Carissa traces her winding path from Texas special ed classrooms and coaching volleyball to the therapy chair in California. She talks about the emotional labor teachers quietly shoulder, why teenagers kept flocking to her classroom at lunch, and how that pushed her toward becoming a therapist.
The conversation goes deep: generational parenting styles, the invisible load mothers carry, pregnancy hormones that feel like “being 12 and getting your period for the first time,” body image, disordered eating, depression, ADHD, and what it really means to “do the work” in therapy.

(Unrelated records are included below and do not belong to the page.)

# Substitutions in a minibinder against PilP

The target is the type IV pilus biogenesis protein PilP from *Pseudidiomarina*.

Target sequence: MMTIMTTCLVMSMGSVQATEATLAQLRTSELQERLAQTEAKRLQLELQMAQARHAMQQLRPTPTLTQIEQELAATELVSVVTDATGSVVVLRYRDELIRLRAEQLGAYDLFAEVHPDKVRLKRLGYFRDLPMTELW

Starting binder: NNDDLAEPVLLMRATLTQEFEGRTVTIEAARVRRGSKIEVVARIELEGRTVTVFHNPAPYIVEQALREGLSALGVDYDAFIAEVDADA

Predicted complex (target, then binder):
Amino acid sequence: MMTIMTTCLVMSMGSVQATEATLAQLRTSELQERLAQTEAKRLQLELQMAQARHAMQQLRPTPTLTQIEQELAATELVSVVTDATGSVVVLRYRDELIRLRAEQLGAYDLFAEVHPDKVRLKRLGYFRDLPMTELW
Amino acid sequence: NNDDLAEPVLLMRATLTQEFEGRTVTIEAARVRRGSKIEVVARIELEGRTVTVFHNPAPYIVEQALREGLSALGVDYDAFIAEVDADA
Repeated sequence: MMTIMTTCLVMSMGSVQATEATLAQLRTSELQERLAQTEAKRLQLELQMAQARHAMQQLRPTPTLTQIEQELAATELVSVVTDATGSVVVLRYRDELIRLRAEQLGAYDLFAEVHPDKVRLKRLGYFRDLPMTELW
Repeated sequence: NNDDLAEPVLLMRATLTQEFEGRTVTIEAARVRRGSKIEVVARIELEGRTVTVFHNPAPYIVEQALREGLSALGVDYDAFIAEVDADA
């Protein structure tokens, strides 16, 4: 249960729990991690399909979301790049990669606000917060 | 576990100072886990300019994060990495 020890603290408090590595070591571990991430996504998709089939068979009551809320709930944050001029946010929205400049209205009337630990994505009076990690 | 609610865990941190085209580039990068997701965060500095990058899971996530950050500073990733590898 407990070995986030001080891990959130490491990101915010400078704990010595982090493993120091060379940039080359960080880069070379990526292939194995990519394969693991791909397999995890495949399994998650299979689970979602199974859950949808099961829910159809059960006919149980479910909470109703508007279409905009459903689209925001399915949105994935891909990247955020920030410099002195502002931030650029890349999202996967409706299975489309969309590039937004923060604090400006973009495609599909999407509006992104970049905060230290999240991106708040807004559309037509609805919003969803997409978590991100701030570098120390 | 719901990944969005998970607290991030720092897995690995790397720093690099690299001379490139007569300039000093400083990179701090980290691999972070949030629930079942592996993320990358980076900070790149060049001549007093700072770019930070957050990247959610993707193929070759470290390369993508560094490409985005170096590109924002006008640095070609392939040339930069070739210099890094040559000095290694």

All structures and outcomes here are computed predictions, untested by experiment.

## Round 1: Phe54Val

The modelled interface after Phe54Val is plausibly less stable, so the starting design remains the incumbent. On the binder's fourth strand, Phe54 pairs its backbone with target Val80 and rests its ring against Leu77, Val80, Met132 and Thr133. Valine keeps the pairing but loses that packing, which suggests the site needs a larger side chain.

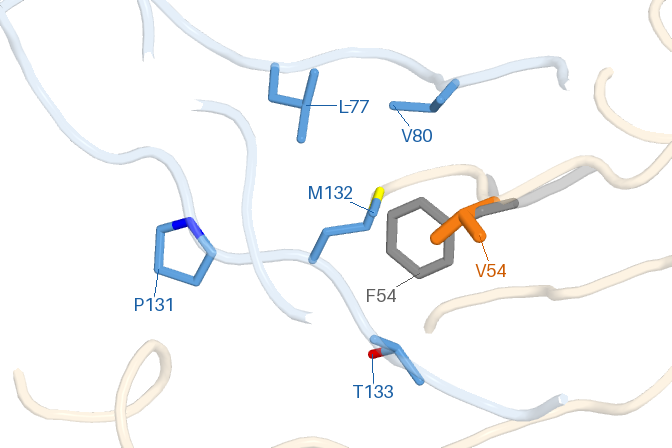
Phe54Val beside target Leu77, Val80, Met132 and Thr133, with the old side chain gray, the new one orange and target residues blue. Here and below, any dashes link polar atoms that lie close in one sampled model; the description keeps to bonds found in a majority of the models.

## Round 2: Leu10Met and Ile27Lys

Siobhan shares a powerful breakthrough about finally telling the truth of a rape she’d rewritten in her own mind—and how naming it transformed a 40-year friendship. Carissa brings the clinical lens and the lived experience, offering compassion, language, and perspective for anyone who’s ever felt “too much,” “not enough,” or just utterly exhausted by being a person.
This episode is part vent session, part masterclass in self-awareness, and part love letter to the kids we once were. It’s honest, validating, and refreshingly unpolished, exactly the kind of conversation we need more of.
Carissa Kerwin
Carissa Kerwin is a therapist-in-practice based in California, originally from El Paso, Texas. After seven years teaching special education and high school English (plus coaching and even driving the team bus), she pivoted into counseling and is now working toward full licensure as a Licensed Professional Counselor. Passionate about teens, trauma, pregnancy and postpartum mental health, Carissa blends lived experience with clinical training to help people make sense of their stories.
Resources & Mentions
Support for sexual assault survivors (US): RAINN – National Sexual Assault Hotline
Crisis support (US): Call or text 988 or chat via 988lifeline.org
Cognitive Behavioral Therapy (CBT)
Trauma-informed therapy approaches
Conversations around postpartum depression & maternal mental health
Esther Perel
💡 Key Takeaways
“Every emotion you have is welcome. It’s the behavior attached to it that we have to learn to control.”
~ Carissa
Teaching is emotional labor on steroids, teachers are acting as counselors, parents, and crisis managers while being underpaid and over-scrutinized.
Therapy isn’t a quick fix – it’s a space you co-create; you get more out of it when you’re honest about what you need (and when you’re dodging).
Pregnancy and postpartum deserve real mental health support – it’s normal to struggle, grieve your old life, and resent the “glowy” narrative.
Childhood wounds shape adult patterns – from people-pleasing to overworking to body image, a lot of it traces back further than we think.
Women’s ADHD and neurodiversity are wildly under-recognized – especially when you’re a “good student” who learned to play the system.